What cannot be automated
A 2D analysis cannot replace engineering judgment. The following tasks cannot be automated:
Evaluating if a design makes mechanical sense (force flow, leverage ratios, component strength under operating loads) and strength or stability checks, which belong in the FEM domain and require loads, boundary conditions, and material models
Selecting the manufacturing concept (weldment vs. casting, machined vs. sheet metal, single vs. multi-part) regarding function, cost, and lifecycle
The functional strategy behind dimensioning: whether the selected datum surfaces are practical for metrology and if tolerance chains remain manageable on the shop floor. For our bearing block, the system can verify that a datum path is complete; however, whether these specific datums make the most sense for production is an engineering decision.
What automations you can implement with this approach
Once the drawing is available as a structured, verifiable data source, it enables four concrete use cases.
Drawing verification is the most direct application. Every drawing – created internally or sent by a supplier – is checked against standards and company specifications before release. Findings are returned with exact locations, allowing the designer to fix errors immediately.
Reusability over new parts creation: Before releasing a new part and creating master data, the system runs a similarity search across the database using feature vectors from 3D models and 2D drawings. This closes a gap that standard solutions cannot resolve – especially in legacy databases where many parts only exist as drawings.
Work plan / routing recommendations: By matching typed features and tolerances with legacy data on machinery, operations, and setups, you can generate initial routings. For example: "For a turned part with this geometry and IT7 tolerance, machine X with setup Y was used in 80% of cases." Work planners can review and adjust instead of starting from scratch.
Pre-filled quality inspection plans: The system can extract critical dimensions and tolerances from the drawing to draft an inspection plan, suggesting which dimensions to measure, how often, and with which method. Quality management simply approves it instead of starting from a blank page.
This frees up time for core engineering design instead of repetitive checking tasks – even if your team does not use PMIs yet.
What we are building at wailand
We recognize the 2D drawing as a critical link between engineering and manufacturing and build software to solve these exact friction points.
Onboarding typically follows three simple steps:
Step 1 – Recognition test with 10 drawings
You upload ten typical drawings from your database. We run them through our system to show you what was correctly recognized, what was flagged as unclear, and where the system reported "cannot be decided." Timeline: minutes to a few hours.
Step 2 – Integration of standards and internal rules
We import your internal design and drawing guidelines into the knowledge graph and connect them with public standards.
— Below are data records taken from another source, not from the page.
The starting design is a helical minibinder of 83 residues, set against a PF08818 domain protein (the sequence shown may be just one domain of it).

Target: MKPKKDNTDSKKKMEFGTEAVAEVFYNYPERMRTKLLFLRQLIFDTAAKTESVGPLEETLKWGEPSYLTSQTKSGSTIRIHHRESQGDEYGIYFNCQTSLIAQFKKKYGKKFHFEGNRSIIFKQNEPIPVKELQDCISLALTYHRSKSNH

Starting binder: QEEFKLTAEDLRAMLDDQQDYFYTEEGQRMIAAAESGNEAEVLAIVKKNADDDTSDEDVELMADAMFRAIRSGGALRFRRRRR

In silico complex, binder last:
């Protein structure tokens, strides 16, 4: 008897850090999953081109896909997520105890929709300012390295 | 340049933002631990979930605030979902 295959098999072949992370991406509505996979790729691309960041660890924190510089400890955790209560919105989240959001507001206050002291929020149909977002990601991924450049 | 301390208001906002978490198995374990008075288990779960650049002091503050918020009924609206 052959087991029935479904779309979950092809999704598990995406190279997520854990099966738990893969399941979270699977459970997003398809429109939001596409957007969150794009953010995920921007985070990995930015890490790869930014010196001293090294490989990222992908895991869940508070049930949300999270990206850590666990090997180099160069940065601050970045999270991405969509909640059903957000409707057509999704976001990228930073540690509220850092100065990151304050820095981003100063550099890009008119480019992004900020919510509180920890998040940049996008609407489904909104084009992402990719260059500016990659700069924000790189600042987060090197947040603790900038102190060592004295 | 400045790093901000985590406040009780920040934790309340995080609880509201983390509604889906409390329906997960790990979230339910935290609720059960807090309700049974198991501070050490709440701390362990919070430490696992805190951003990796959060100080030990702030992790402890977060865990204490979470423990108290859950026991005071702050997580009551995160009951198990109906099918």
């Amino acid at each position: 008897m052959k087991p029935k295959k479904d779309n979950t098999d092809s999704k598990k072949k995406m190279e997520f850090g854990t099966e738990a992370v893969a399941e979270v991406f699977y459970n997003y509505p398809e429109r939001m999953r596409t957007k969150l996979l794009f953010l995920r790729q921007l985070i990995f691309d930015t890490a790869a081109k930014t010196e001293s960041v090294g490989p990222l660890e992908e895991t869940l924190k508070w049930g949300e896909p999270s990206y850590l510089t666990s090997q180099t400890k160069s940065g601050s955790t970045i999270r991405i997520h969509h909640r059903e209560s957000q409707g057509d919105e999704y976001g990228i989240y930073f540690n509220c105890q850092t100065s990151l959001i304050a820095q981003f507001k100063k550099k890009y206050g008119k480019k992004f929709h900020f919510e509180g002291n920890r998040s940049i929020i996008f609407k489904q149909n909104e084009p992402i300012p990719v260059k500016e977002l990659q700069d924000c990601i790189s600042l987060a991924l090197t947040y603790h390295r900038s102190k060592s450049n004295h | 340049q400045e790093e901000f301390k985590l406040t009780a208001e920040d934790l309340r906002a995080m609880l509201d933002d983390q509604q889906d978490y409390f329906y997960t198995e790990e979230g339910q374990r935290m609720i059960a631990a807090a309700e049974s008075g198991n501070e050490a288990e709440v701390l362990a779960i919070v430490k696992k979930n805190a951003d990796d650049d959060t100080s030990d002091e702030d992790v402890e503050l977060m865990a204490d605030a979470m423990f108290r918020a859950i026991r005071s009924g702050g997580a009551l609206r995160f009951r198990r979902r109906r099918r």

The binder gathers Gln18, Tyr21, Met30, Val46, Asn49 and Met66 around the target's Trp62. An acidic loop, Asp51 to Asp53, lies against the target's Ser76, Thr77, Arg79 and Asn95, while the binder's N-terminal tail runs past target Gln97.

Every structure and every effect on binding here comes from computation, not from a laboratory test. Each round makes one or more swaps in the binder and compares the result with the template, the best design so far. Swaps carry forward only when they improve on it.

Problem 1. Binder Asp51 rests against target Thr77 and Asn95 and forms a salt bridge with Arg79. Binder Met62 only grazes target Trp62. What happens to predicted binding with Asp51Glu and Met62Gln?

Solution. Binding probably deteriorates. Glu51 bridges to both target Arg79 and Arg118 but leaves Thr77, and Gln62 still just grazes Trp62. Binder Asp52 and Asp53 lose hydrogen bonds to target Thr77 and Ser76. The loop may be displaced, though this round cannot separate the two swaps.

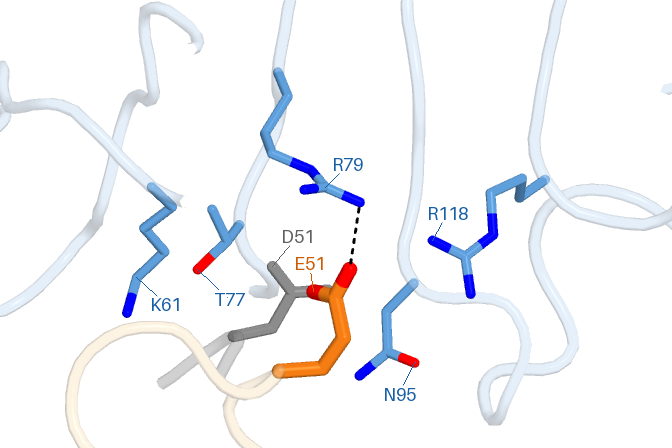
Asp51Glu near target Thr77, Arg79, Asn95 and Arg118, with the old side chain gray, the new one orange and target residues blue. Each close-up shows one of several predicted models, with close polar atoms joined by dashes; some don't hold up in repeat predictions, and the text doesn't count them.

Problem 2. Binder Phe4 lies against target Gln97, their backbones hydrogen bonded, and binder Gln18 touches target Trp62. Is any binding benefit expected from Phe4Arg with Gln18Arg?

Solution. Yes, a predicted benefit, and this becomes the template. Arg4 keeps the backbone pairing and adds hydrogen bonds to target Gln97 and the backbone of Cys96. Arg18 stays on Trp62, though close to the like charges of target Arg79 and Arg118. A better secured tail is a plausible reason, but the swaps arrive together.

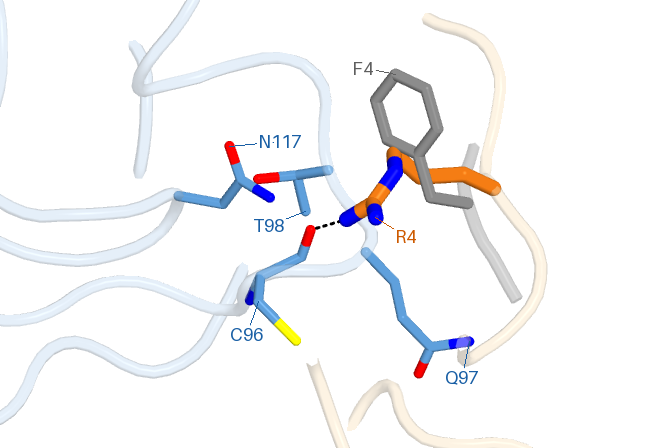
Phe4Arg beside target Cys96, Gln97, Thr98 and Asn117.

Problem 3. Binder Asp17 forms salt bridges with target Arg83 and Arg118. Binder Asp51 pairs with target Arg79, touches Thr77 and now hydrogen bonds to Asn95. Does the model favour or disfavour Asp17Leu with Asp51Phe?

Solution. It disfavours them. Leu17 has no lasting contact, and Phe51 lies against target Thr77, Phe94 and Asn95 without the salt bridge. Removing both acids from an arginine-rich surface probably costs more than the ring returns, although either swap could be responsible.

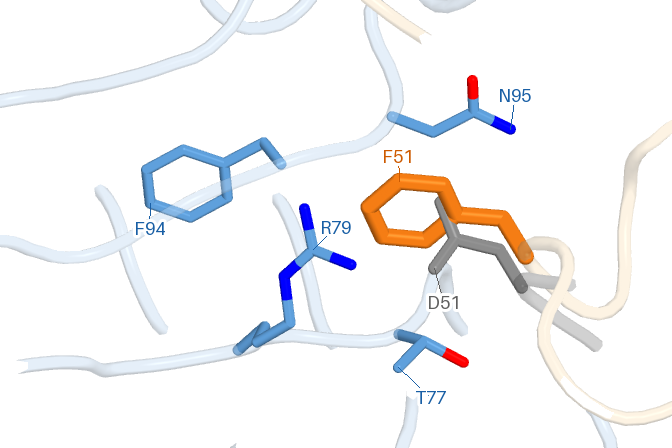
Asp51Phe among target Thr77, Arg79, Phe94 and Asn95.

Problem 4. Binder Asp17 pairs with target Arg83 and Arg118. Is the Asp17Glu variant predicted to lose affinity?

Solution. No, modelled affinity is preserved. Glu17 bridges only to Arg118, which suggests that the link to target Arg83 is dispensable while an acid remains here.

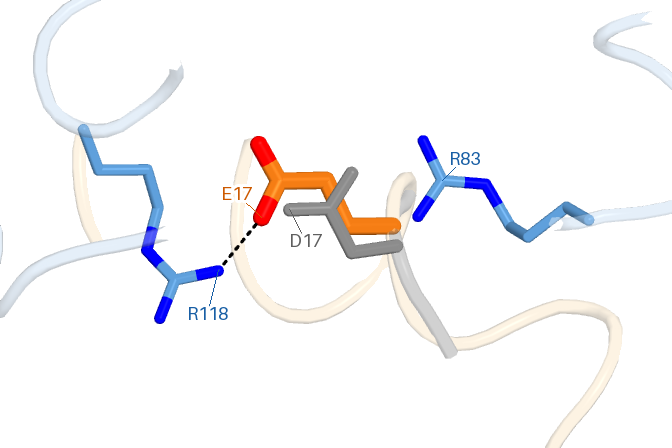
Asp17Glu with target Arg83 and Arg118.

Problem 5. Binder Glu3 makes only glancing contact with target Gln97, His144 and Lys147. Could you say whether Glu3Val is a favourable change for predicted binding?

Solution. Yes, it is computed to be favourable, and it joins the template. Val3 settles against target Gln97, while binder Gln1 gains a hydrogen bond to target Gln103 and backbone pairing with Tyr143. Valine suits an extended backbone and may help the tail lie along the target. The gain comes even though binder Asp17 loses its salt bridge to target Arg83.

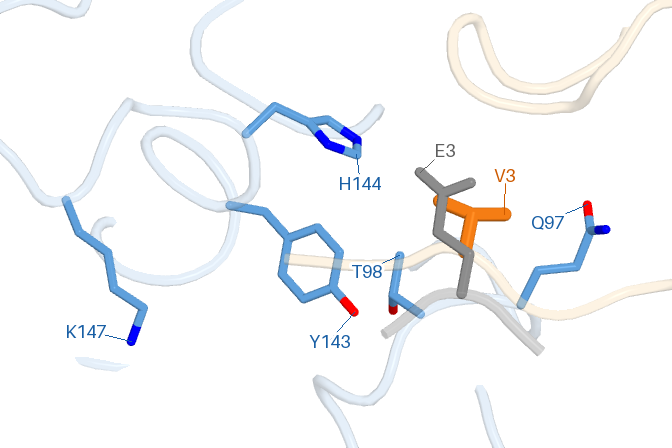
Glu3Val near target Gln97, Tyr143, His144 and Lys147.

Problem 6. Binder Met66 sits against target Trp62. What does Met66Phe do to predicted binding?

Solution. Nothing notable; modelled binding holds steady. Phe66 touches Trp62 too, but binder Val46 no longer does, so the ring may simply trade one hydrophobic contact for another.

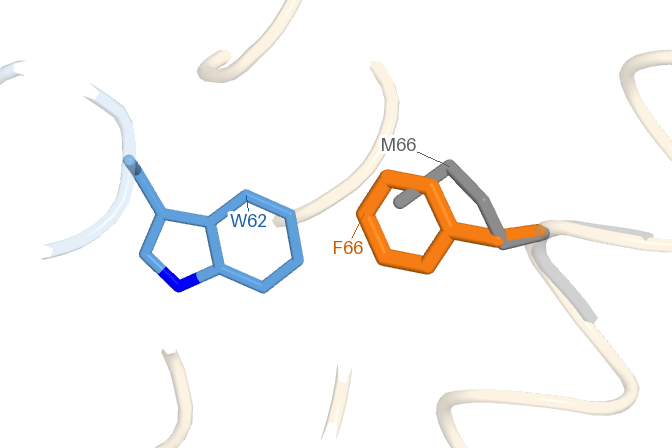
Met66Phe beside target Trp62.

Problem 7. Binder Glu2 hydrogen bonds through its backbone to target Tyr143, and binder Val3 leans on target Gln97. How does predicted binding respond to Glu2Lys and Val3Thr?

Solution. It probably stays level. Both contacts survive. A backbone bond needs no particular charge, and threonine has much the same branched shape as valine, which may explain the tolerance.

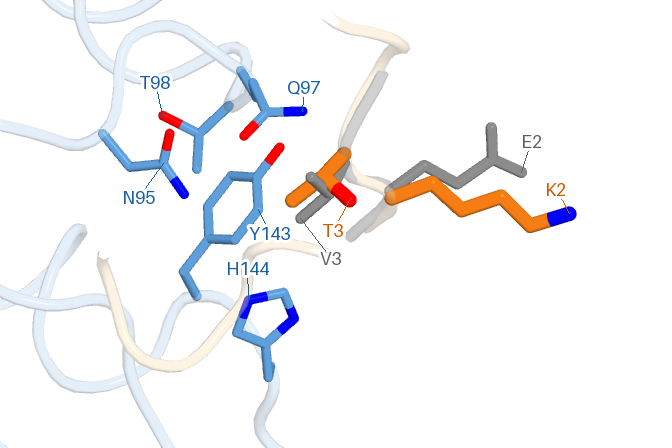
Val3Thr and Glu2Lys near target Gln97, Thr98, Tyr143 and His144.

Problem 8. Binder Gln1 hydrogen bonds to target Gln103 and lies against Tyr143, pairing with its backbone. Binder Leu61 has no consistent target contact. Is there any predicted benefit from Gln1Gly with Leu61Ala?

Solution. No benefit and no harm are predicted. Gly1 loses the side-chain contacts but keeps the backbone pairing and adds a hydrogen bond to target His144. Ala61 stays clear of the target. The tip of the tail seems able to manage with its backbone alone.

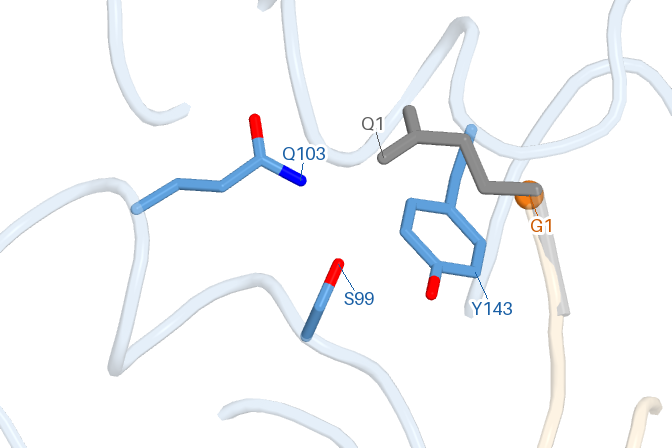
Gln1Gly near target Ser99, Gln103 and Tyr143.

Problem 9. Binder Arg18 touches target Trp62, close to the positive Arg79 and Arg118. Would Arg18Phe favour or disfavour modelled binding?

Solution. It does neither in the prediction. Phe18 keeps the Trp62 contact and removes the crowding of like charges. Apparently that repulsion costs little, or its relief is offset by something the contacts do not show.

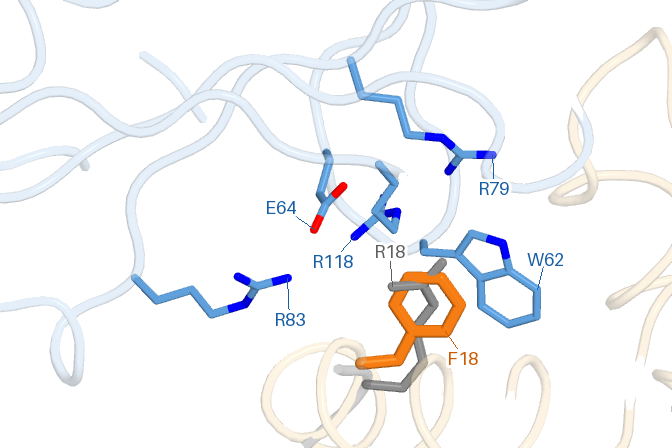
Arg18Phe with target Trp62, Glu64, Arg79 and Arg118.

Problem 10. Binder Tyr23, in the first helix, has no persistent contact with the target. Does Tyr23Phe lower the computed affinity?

Any open points are resolved quickly with an experienced designer from your team. We run your ten drawings again, this time against your complete profile. Timeline: hours.
Step 3 – Optional IT integration
If you want to automate checks within your CAD release workflow or incoming quality control, we utilize pre-built connectors on our integration platform. For custom ERP or PLM systems with legacy modifications, we set up tailored connections in a few hours to days.
You see the value before committing to any IT integration. After Step 1, you know if the recognition is accurate. After Step 2, you see how well your internal guidelines are represented. All of this is set up in days, not weeks or months – avoiding the risks of typical custom software projects.